* **Problem statement**
Filter the entries for the string "swaps". Copy each line that has it.

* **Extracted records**
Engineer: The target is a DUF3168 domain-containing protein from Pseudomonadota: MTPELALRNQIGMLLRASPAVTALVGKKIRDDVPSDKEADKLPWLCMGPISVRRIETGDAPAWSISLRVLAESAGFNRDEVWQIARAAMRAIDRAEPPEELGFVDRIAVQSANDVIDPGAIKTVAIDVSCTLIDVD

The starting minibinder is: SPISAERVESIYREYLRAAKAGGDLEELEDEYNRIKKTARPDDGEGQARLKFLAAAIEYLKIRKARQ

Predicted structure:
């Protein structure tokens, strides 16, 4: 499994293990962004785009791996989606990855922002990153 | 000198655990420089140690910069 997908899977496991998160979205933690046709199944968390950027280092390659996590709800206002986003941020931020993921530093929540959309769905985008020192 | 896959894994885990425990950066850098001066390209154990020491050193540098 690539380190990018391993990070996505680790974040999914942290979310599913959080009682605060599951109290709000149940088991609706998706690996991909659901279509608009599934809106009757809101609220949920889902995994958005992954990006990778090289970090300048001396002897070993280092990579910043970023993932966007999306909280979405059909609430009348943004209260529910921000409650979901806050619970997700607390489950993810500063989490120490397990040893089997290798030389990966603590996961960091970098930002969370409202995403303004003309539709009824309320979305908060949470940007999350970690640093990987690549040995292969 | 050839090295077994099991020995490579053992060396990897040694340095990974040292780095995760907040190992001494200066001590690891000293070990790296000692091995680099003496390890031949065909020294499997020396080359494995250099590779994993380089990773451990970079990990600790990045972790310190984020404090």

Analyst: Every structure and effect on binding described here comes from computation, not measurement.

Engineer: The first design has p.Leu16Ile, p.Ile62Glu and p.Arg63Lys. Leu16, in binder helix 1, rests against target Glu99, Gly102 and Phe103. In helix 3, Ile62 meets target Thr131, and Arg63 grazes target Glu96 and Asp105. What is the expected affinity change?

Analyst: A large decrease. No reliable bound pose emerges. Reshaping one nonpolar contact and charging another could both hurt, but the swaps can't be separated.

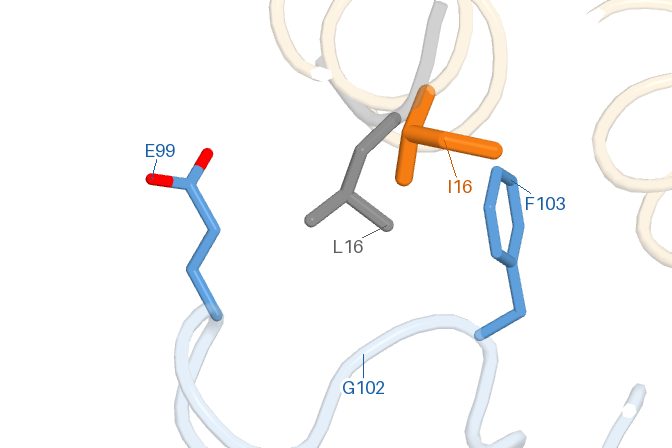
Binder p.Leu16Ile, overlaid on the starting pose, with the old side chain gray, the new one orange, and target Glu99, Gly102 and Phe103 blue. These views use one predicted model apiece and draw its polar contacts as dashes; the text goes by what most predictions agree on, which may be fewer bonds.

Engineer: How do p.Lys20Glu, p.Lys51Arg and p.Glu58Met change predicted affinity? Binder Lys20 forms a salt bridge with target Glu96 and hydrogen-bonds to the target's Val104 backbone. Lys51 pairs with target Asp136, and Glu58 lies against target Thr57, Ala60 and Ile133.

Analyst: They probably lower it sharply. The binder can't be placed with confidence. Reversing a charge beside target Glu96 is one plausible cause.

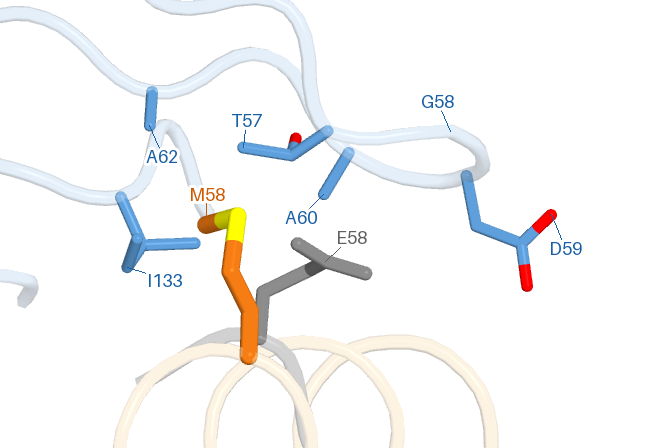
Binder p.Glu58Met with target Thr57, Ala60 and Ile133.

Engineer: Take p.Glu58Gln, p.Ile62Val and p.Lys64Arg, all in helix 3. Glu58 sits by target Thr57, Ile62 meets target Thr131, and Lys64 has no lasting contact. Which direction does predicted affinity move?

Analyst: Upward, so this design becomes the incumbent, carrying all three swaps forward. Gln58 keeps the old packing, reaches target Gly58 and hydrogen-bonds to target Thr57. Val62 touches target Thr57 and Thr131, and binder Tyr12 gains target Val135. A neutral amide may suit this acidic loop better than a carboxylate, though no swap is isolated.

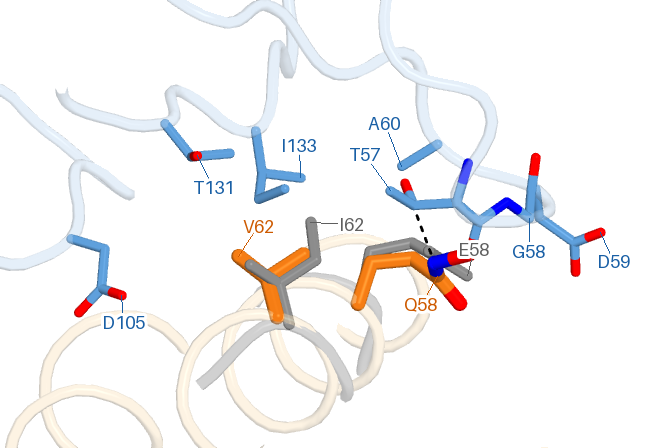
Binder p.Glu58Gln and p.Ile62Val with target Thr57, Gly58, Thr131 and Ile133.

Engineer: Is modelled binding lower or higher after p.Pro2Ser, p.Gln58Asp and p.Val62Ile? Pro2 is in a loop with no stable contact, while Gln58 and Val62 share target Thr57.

---

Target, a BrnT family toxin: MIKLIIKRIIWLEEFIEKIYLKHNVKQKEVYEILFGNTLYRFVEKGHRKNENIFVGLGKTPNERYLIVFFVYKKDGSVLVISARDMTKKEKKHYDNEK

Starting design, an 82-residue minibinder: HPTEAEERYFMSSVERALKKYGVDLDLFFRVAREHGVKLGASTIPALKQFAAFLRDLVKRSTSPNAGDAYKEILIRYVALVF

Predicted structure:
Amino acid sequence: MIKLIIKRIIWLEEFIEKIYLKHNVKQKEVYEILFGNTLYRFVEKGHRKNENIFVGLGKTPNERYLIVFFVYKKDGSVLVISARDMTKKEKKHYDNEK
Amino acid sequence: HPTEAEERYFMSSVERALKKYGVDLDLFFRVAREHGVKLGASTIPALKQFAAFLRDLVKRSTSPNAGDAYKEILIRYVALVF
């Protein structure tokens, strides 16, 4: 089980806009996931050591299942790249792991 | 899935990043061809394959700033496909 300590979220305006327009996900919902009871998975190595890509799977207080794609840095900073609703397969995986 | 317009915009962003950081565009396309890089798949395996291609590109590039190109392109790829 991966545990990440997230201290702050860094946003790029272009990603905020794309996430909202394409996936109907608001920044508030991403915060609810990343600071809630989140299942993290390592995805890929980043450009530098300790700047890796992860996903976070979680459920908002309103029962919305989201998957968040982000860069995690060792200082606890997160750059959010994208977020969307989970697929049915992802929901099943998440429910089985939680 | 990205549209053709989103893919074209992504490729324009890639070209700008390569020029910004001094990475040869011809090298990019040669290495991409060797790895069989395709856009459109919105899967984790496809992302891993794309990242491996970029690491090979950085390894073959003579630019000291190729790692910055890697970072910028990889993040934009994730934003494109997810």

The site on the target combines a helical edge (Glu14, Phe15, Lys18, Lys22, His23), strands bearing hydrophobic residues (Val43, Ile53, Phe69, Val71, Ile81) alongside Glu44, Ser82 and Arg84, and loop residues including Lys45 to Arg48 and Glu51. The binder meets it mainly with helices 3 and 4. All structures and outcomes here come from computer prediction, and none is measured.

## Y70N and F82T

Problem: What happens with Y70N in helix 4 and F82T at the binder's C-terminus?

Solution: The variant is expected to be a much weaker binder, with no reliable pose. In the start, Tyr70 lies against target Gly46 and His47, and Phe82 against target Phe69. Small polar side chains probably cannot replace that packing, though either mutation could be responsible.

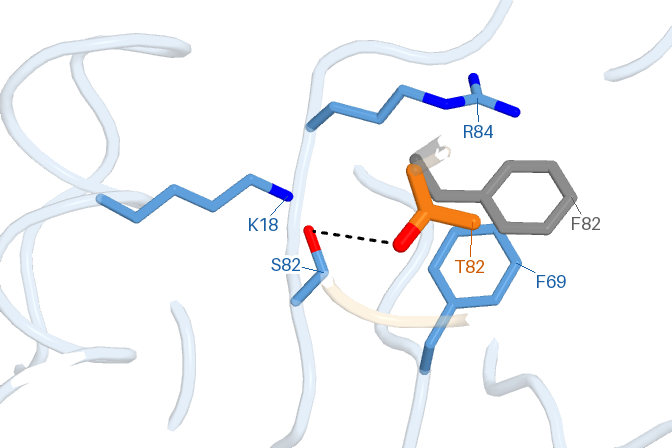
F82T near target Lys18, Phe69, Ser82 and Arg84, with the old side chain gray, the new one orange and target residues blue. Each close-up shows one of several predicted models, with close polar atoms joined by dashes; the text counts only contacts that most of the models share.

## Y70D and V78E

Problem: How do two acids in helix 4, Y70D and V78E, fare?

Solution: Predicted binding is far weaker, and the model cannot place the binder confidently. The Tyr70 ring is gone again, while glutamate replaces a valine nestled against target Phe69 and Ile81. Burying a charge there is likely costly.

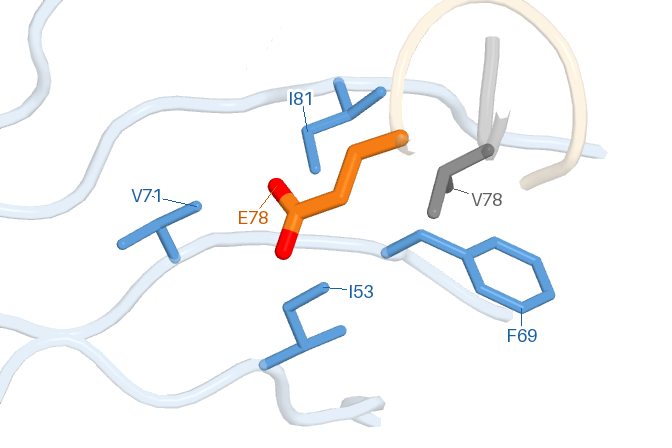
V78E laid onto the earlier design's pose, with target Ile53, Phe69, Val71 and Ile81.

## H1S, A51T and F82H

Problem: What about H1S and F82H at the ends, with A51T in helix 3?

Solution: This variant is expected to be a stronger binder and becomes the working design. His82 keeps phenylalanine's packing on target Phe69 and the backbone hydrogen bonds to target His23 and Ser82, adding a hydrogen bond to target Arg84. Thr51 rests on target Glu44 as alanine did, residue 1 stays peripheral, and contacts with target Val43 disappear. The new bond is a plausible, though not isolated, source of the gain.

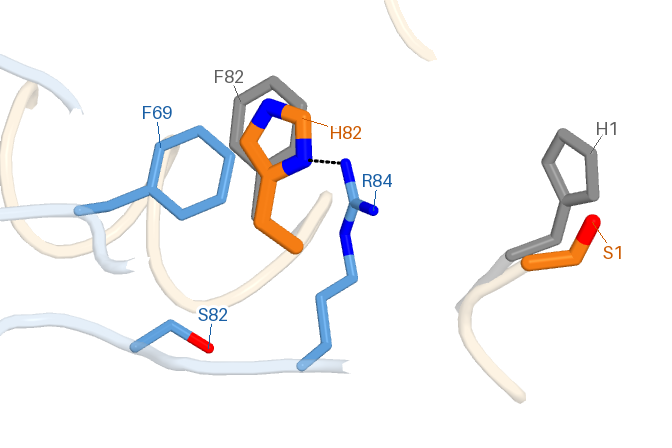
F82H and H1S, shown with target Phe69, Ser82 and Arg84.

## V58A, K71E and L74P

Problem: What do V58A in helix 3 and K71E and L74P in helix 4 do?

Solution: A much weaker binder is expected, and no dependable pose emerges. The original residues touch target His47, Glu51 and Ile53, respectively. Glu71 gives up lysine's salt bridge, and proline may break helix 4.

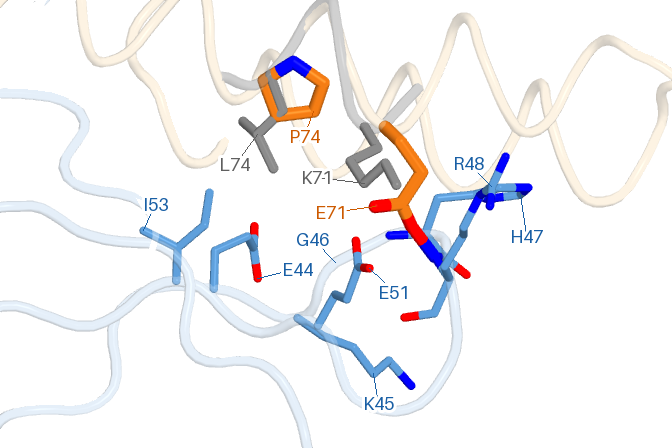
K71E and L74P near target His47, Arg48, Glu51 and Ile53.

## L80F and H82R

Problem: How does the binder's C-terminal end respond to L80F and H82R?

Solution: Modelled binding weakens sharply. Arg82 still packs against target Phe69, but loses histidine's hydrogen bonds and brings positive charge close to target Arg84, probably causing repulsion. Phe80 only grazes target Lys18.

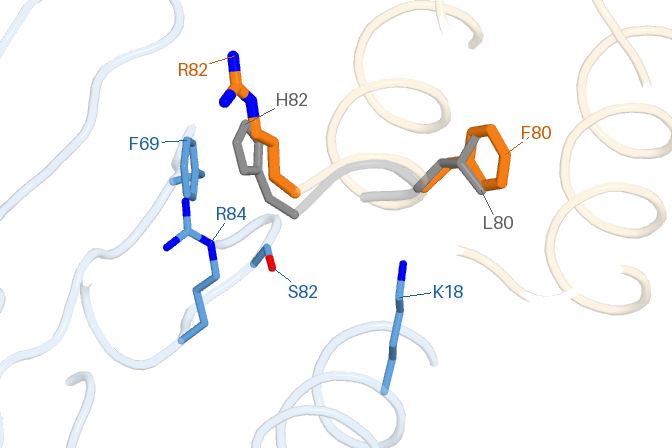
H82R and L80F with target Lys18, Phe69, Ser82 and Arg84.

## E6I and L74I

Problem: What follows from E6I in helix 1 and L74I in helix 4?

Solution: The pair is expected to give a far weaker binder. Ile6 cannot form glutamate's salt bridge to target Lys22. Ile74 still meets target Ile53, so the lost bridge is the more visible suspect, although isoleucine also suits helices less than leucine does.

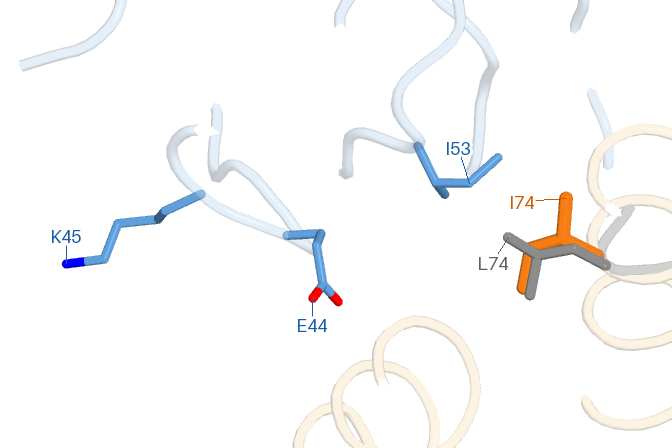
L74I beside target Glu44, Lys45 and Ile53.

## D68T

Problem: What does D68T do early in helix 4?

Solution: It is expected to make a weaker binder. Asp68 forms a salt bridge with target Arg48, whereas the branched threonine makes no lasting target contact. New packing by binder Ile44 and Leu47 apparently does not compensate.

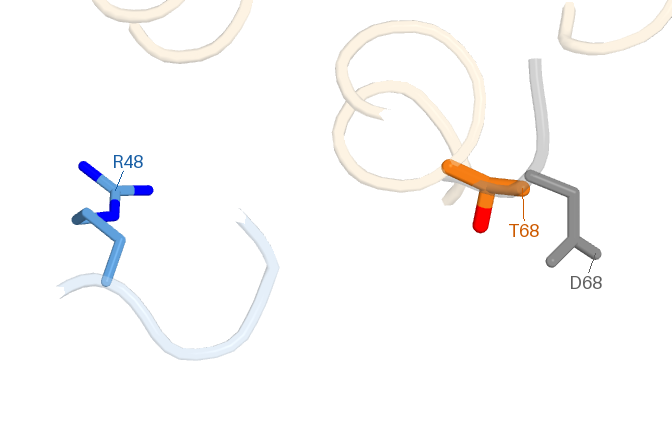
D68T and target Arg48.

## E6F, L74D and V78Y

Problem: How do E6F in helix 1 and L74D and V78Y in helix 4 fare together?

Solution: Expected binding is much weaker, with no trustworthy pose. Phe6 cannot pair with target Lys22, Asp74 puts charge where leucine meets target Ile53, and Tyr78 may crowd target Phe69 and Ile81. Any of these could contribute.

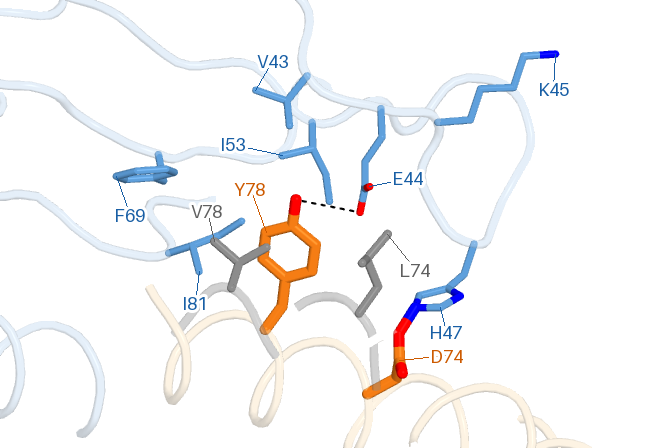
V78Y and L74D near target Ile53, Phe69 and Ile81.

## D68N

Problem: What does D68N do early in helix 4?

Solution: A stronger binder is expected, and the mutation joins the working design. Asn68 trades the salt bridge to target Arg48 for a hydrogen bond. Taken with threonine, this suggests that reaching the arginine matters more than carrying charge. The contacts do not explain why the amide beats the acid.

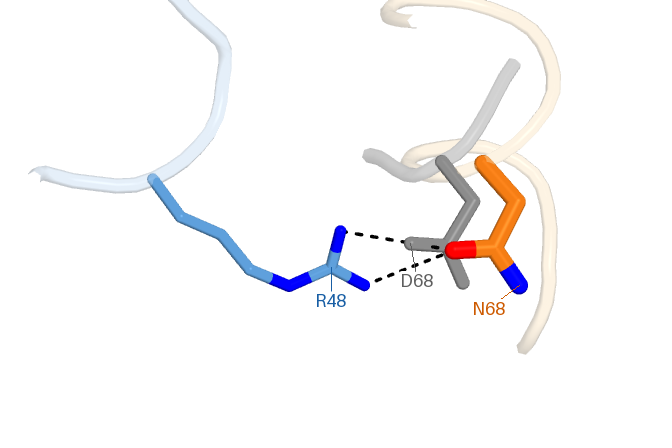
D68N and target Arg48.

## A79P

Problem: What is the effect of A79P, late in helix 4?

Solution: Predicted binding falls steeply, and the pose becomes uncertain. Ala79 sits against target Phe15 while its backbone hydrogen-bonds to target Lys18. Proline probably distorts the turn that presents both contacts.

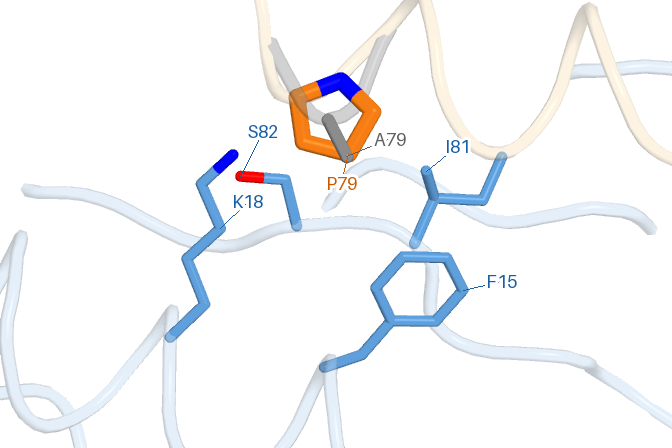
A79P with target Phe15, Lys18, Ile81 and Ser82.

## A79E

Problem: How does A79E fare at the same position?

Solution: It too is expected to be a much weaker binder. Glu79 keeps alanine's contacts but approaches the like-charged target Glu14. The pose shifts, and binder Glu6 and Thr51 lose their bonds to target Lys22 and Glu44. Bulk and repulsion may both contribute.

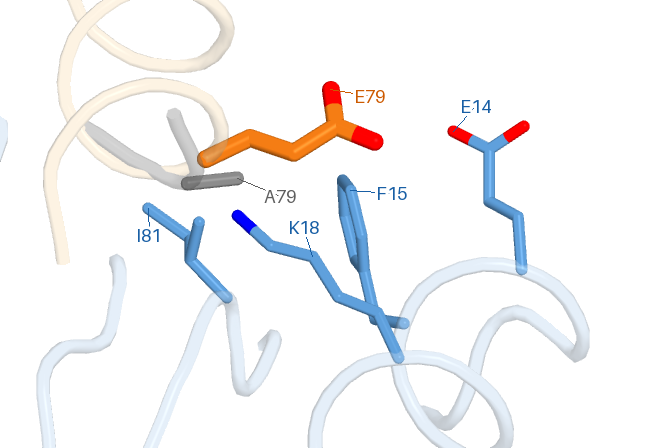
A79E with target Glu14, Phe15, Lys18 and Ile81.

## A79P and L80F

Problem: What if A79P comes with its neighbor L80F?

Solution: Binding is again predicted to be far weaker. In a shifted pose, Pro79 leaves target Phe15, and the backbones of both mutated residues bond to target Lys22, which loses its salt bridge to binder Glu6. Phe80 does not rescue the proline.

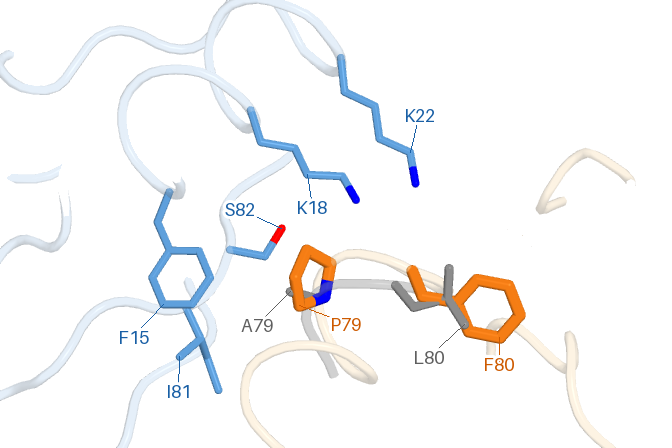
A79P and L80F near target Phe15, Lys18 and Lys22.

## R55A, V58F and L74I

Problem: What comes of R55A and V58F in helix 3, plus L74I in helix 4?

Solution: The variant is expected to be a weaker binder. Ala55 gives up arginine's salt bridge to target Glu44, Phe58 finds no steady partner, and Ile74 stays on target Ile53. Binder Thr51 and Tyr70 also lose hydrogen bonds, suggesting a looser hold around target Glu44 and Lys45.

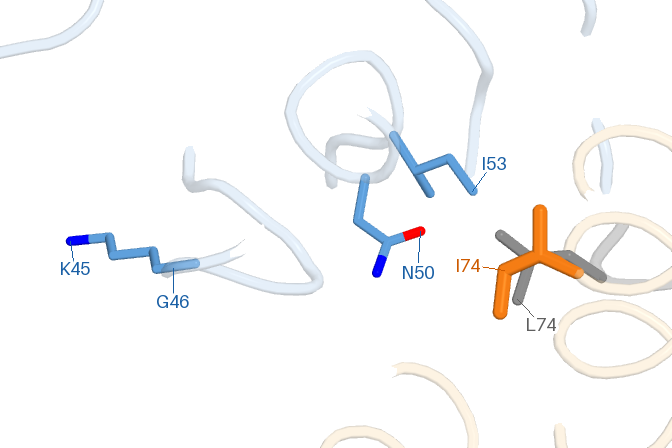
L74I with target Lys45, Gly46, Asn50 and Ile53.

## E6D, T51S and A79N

* **Exercise output**
Analyst: A large decrease. No reliable bound pose emerges. Reshaping one nonpolar contact and charging another could both hurt, but the swaps can't be separated.
Analyst: Upward, so this design becomes the incumbent, carrying all three swaps forward. Gln58 keeps the old packing, reaches target Gly58 and hydrogen-bonds to target Thr57. Val62 touches target Thr57 and Thr131, and binder Tyr12 gains target Val135. A neutral amide may suit this acidic loop better than a carboxylate, though no swap is isolated.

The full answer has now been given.